Yes, the NHCDC data is the best we have, and the IHPA needs to use it as the basis for the national efficient price. But to use the data in its current state to drive the three year price reduction program recommended by Dr Duckett will simply replicate the trauma that descended on Victorian hospitals in the mid 1990s when casemix was introduced with very little flexibility and reduced budgets.
The report acknowldges that the NHCDC is improving.
“Furthermore, NHCDC data will be even better by the time our proposed changes could be implemented. Hospitals report that since our data were collected there have been improvements in processes, software and resources. More improvements, such as improved timelines, communications, training, and governance, are being planned or considered.”
As these improvements flow through governments can begin to place more reliance on divergence from expected costs as an indicator that there is room for improvement. But even then, improvement will need to involve bottom up process redesign at a hospital level. Funding cuts may focus the minds of those involved, but of themselves will not produce increased efficiency.
• “William Foggin” is the pen-name of a health policy analyst who wishes to remain anonymous.

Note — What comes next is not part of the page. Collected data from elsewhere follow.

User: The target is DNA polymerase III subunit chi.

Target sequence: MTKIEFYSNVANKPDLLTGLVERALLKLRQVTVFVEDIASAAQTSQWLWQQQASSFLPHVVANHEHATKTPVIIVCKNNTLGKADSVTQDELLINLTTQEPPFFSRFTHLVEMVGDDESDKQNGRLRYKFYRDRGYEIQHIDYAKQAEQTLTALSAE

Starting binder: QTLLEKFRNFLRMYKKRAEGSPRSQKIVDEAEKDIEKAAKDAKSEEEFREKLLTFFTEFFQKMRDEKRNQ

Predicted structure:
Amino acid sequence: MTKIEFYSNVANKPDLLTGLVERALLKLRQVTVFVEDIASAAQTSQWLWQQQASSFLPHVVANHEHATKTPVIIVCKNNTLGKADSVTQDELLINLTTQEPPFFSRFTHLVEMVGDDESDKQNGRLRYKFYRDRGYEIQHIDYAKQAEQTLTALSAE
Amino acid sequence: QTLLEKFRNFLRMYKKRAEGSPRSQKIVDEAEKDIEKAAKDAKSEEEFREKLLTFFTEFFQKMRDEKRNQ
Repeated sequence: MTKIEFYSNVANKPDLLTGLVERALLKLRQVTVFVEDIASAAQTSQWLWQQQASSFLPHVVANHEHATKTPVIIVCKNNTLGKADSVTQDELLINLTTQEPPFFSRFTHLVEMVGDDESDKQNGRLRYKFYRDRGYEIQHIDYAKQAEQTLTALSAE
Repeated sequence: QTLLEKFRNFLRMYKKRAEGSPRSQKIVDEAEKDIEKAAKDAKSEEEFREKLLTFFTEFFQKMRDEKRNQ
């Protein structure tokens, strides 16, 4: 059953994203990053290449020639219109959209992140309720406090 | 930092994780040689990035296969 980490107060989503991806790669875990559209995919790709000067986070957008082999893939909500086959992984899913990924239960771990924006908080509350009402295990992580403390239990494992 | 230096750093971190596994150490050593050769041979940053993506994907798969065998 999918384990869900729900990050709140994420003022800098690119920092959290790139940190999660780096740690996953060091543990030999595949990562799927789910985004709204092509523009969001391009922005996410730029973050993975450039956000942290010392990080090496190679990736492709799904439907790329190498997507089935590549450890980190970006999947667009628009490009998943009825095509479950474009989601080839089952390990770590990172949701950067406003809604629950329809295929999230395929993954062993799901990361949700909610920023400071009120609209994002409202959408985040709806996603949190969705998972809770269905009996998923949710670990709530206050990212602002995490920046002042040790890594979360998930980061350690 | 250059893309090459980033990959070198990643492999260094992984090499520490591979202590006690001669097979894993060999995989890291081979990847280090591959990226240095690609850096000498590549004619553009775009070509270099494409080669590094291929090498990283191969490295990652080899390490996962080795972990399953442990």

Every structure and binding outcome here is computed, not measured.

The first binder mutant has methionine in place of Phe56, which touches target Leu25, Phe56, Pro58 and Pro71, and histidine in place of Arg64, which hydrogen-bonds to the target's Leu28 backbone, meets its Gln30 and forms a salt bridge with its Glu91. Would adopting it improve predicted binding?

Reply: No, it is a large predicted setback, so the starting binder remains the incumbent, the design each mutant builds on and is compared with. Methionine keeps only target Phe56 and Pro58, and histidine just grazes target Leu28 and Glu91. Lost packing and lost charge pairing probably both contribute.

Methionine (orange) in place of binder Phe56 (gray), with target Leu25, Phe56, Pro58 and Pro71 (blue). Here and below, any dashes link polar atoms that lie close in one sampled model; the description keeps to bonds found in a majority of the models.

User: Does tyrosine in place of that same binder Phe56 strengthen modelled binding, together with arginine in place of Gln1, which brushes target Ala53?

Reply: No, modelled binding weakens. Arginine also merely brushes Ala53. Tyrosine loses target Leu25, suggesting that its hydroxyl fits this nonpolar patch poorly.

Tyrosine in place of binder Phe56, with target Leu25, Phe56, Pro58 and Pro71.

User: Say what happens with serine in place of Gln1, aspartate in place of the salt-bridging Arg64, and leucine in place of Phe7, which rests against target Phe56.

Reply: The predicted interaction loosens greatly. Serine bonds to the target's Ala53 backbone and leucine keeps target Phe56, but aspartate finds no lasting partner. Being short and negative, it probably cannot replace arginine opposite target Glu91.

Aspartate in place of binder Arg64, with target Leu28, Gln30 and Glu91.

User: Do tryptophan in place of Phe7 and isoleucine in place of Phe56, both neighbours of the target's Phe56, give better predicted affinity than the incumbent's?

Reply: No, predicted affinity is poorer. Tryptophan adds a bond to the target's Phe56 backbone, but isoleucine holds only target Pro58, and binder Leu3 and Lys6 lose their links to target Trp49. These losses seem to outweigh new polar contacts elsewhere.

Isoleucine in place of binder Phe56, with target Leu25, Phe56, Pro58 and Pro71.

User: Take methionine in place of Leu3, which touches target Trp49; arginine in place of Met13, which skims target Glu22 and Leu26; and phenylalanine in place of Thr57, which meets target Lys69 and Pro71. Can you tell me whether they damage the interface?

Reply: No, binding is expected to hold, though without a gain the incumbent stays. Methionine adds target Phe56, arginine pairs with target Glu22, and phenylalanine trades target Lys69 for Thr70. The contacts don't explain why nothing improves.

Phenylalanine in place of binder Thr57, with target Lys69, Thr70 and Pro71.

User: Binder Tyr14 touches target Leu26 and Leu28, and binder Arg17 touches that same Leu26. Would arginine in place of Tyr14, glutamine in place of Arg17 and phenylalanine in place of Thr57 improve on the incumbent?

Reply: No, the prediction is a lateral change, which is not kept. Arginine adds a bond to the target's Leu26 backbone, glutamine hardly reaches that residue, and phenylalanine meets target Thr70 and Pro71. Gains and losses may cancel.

Thanks William for engaging on this important issue. As you point out, we acknowledged the weaknesses of the NHCDC. I have never been a supporter of ‘cost modelling’, but the main weaknesses are at the ‘cost bucket’ level (e.g. operating theatre costs versus costs for medical staff), not at the aggregate level we use. By its nature, cost modelling reconciles to the general ledger so it is probably safe to assume that a hospital which is expensive on cost modelling data is expensive using any other basis.
We were also conservative in assessing what is ‘avoidable cost’. We looked at the distribution of unexplained cost and accepted that for various reasons some level of unexplained cost is reasonable. Basically, we said that only above-average levels of unexplained costs (compared to the lowest-cost hospital in the state) were avoidable. This ‘buffer’, means that cost data don’t have to be accurate to the last cent. Even with some inaccuracy, they can identify the big differences that need to be addressed.
Finally, I note your last two sentences: “But even then, improvement will need to involve bottom up process redesign at a hospital level. Funding cuts may focus the minds of those involved, but of themselves will not produce increased efficiency.”
I strongly agree with this. My recommendations don’t tell hospitals what to do. Instead, they focus on setting the right incentives and providing the right information.